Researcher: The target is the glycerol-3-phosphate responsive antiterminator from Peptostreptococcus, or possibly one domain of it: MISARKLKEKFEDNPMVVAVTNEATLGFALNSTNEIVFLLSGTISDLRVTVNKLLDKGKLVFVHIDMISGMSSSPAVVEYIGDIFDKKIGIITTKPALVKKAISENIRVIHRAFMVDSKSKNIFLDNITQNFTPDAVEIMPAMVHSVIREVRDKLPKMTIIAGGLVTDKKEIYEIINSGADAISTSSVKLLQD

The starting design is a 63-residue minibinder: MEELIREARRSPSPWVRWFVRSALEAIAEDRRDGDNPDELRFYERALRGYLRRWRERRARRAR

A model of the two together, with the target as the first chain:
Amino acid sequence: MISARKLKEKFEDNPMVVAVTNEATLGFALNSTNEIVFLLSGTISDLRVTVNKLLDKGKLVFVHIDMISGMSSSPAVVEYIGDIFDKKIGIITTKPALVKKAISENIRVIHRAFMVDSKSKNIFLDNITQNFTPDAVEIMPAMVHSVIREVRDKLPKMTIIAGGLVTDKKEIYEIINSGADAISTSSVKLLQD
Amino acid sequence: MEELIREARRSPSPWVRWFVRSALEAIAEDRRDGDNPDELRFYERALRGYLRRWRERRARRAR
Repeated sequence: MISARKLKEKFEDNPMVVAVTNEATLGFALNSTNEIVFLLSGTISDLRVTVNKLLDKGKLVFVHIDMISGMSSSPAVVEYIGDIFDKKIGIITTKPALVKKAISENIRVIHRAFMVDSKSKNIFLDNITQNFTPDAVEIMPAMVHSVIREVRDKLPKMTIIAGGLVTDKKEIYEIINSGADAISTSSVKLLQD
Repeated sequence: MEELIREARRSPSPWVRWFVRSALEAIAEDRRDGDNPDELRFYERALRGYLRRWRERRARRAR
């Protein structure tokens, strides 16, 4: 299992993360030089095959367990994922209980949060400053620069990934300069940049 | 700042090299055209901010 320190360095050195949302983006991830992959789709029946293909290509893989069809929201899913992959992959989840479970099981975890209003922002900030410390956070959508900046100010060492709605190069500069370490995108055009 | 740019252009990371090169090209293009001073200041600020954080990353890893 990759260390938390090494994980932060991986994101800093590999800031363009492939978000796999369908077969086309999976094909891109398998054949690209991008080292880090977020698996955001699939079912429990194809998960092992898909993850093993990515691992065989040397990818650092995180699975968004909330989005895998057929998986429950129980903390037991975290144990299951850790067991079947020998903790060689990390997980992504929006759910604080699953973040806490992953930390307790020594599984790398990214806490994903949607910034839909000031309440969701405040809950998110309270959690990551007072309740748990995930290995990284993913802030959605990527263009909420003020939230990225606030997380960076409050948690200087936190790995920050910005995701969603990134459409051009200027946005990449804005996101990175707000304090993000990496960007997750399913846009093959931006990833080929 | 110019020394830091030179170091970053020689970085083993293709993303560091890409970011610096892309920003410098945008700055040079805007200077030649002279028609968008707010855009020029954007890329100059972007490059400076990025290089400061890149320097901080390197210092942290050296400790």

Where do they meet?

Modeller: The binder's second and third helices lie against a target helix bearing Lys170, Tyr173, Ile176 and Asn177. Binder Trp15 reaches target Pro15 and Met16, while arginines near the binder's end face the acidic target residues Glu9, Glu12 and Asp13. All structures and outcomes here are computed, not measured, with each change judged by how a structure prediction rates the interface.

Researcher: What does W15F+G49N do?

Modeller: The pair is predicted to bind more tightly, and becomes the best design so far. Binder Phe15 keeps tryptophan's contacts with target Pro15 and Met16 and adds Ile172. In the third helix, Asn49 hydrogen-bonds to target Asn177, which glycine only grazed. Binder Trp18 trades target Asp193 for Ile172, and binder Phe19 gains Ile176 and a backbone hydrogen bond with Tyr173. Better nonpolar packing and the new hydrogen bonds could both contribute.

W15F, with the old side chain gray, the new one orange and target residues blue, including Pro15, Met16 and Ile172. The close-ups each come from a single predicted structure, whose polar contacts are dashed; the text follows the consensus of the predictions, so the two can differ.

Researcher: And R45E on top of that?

*Task objective*.
A word-for-word restatement of the data above is required.

*Answer section*.
Researcher: The target is the glycerol-3-phosphate responsive antiterminator from Peptostreptococcus, or possibly one domain of it: MISARKLKEKFEDNPMVVAVTNEATLGFALNSTNEIVFLLSGTISDLRVTVNKLLDKGKLVFVHIDMISGMSSSPAVVEYIGDIFDKKIGIITTKPALVKKAISENIRVIHRAFMVDSKSKNIFLDNITQNFTPDAVEIMPAMVHSVIREVRDKLPKMTIIAGGLVTDKKEIYEIINSGADAISTSSVKLLQD

The starting design is a 63-residue minibinder: MEELIREARRSPSPWVRWFVRSALEAIAEDRRDGDNPDELRFYERALRGYLRRWRERRARRAR

A model of the two together, with the target as the first chain:
Amino acid sequence: MISARKLKEKFEDNPMVVAVTNEATLGFALNSTNEIVFLLSGTISDLRVTVNKLLDKGKLVFVHIDMISGMSSSPAVVEYIGDIFDKKIGIITTKPALVKKAISENIRVIHRAFMVDSKSKNIFLDNITQNFTPDAVEIMPAMVHSVIREVRDKLPKMTIIAGGLVTDKKEIYEIINSGADAISTSSVKLLQD
Amino acid sequence: MEELIREARRSPSPWVRWFVRSALEAIAEDRRDGDNPDELRFYERALRGYLRRWRERRARRAR
Repeated sequence: MISARKLKEKFEDNPMVVAVTNEATLGFALNSTNEIVFLLSGTISDLRVTVNKLLDKGKLVFVHIDMISGMSSSPAVVEYIGDIFDKKIGIITTKPALVKKAISENIRVIHRAFMVDSKSKNIFLDNITQNFTPDAVEIMPAMVHSVIREVRDKLPKMTIIAGGLVTDKKEIYEIINSGADAISTSSVKLLQD
Repeated sequence: MEELIREARRSPSPWVRWFVRSALEAIAEDRRDGDNPDELRFYERALRGYLRRWRERRARRAR
């Protein structure tokens, strides 16, 4: 299992993360030089095959367990994922209980949060400053620069990934300069940049 | 700042090299055209901010 320190360095050195949302983006991830992959789709029946293909290509893989069809929201899913992959992959989840479970099981975890209003922002900030410390956070959508900046100010060492709605190069500069370490995108055009 | 740019252009990371090169090209293009001073200041600020954080990353890893 990759260390938390090494994980932060991986994101800093590999800031363009492939978000796999369908077969086309999976094909891109398998054949690209991008080292880090977020698996955001699939079912429990194809998960092992898909993850093993990515691992065989040397990818650092995180699975968004909330989005895998057929998986429950129980903390037991975290144990299951850790067991079947020998903790060689990390997980992504929006759910604080699953973040806490992953930390307790020594599984790398990214806490994903949607910034839909000031309440969701405040809950998110309270959690990551007072309740748990995930290995990284993913802030959605990527263009909420003020939230990225606030997380960076409050948690200087936190790995920050910005995701969603990134459409051009200027946005990449804005996101990175707000304090993000990496960007997750399913846009093959931006990833080929 | 110019020394830091030179170091970053020689970085083993293709993303560091890409970011610096892309920003410098945008700055040079805007200077030649002279028609968008707010855009020029954007890329100059972007490059400076990025290089400061890149320097901080390197210092942290050296400790």

Where do they meet?

Modeller: The binder's second and third helices lie against a target helix bearing Lys170, Tyr173, Ile176 and Asn177. Binder Trp15 reaches target Pro15 and Met16, while arginines near the binder's end face the acidic target residues Glu9, Glu12 and Asp13. All structures and outcomes here are computed, not measured, with each change judged by how a structure prediction rates the interface.

Researcher: What does W15F+G49N do?

Modeller: The pair is predicted to bind more tightly, and becomes the best design so far. Binder Phe15 keeps tryptophan's contacts with target Pro15 and Met16 and adds Ile172. In the third helix, Asn49 hydrogen-bonds to target Asn177, which glycine only grazed. Binder Trp18 trades target Asp193 for Ile172, and binder Phe19 gains Ile176 and a backbone hydrogen bond with Tyr173. Better nonpolar packing and the new hydrogen bonds could both contribute.

W15F, with the old side chain gray, the new one orange and target residues blue, including Pro15, Met16 and Ile172. The close-ups each come from a single predicted structure, whose polar contacts are dashed; the text follows the consensus of the predictions, so the two can differ.

Researcher: And R45E on top of that?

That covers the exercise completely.